== EXTRACTED MATERIAL ==
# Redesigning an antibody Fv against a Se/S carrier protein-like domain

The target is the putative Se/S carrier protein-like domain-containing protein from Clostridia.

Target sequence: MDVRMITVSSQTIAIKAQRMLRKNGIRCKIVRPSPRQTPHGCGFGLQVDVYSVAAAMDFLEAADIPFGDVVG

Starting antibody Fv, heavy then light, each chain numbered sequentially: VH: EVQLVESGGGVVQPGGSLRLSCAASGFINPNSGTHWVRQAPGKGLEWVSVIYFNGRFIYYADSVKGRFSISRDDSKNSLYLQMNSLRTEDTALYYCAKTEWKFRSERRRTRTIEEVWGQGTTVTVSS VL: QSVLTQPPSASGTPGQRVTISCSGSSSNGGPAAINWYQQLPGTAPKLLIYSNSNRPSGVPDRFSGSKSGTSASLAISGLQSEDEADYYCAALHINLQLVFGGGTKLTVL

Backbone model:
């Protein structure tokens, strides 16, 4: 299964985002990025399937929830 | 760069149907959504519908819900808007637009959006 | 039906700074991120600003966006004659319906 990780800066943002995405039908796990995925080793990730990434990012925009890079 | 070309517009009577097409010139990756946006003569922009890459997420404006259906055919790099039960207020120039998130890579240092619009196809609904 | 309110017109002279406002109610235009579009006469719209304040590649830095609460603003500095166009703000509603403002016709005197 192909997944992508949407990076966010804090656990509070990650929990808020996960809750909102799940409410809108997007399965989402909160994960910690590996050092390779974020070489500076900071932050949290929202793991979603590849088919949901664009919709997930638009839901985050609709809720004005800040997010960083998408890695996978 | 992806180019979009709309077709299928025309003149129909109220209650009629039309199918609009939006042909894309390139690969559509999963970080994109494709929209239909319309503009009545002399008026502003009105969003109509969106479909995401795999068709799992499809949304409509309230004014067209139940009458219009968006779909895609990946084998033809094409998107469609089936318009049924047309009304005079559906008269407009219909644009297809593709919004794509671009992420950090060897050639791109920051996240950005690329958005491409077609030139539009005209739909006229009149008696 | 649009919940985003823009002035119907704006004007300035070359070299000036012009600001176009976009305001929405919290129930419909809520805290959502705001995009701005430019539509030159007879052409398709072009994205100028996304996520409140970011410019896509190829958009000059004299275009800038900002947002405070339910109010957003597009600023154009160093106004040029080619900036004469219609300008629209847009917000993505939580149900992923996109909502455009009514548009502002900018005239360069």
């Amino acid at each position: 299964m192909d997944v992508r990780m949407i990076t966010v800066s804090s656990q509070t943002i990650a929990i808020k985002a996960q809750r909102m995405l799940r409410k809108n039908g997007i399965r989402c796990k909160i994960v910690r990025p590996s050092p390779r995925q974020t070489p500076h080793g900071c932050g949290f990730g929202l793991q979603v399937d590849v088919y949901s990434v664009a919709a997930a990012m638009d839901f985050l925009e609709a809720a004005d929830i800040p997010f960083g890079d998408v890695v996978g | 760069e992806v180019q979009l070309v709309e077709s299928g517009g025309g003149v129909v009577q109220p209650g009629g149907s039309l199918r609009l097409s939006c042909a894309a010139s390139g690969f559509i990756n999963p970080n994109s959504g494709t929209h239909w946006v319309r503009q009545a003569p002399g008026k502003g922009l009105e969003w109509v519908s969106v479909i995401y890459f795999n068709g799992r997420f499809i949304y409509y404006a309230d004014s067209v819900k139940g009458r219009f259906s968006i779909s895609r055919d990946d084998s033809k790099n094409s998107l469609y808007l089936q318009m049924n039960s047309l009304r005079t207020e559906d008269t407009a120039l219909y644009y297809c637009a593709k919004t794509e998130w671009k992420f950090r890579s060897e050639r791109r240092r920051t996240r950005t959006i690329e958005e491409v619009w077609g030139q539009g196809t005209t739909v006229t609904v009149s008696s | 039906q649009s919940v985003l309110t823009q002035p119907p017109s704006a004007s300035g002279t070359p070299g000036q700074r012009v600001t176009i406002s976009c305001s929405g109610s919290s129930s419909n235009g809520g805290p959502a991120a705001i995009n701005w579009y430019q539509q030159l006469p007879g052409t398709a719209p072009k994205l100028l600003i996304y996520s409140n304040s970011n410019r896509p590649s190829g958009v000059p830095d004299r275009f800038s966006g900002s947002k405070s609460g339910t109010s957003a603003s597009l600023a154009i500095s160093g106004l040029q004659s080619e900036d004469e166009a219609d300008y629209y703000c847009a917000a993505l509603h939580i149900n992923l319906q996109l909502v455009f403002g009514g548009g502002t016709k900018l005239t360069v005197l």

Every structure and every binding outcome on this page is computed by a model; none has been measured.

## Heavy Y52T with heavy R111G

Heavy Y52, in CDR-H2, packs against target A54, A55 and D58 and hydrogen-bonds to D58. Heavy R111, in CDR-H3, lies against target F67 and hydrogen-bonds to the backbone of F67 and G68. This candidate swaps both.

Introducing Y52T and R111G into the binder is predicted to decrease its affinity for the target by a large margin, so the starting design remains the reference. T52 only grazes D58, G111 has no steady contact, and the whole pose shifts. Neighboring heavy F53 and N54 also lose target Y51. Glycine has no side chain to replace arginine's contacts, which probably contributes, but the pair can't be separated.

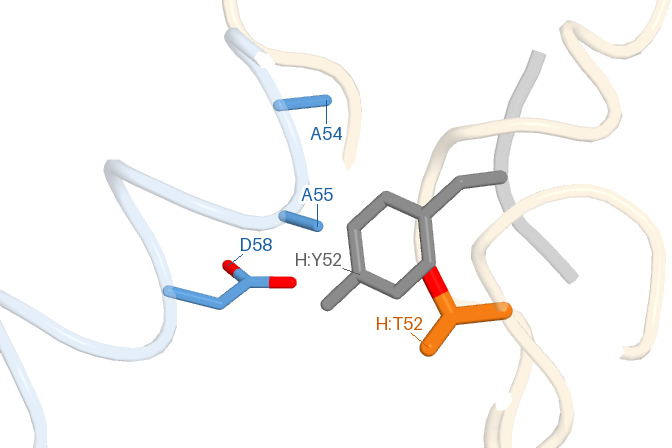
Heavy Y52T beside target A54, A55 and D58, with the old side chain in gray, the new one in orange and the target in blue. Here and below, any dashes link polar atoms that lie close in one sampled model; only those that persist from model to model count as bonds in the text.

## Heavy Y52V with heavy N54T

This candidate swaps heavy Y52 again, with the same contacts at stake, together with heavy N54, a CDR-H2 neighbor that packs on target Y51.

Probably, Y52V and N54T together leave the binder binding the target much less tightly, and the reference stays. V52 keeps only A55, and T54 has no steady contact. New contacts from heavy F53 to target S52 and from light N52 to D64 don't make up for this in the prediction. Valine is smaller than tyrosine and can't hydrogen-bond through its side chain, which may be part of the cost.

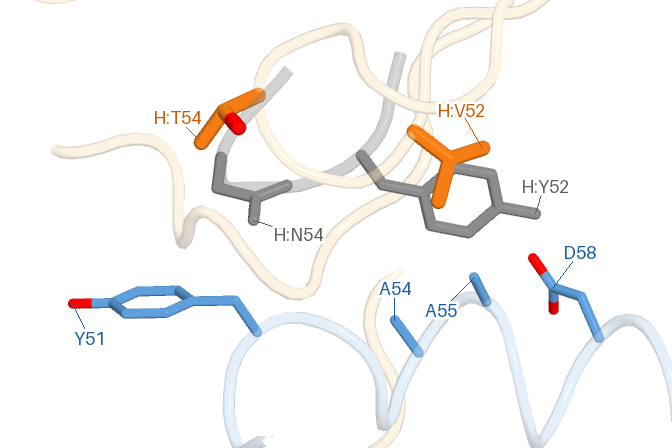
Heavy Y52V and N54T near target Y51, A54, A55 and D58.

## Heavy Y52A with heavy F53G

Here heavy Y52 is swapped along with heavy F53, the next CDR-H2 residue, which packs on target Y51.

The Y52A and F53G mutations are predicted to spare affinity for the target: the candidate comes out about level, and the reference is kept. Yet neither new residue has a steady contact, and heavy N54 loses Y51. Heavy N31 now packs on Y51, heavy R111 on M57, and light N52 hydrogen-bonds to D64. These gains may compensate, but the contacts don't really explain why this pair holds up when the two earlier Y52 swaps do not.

== DIRECTIONS FOR THIS TASK ==
All lines from the one with "Here heavy Y52" to the end of the entries above are to be written out exactly, the first and last included.

== FINAL ANSWER ==
Here heavy Y52 is swapped along with heavy F53, the next CDR-H2 residue, which packs on target Y51.

The Y52A and F53G mutations are predicted to spare affinity for the target: the candidate comes out about level, and the reference is kept. Yet neither new residue has a steady contact, and heavy N54 loses Y51. Heavy N31 now packs on Y51, heavy R111 on M57, and light N52 hydrogen-bonds to D64. These gains may compensate, but the contacts don't really explain why this pair holds up when the two earlier Y52 swaps do not.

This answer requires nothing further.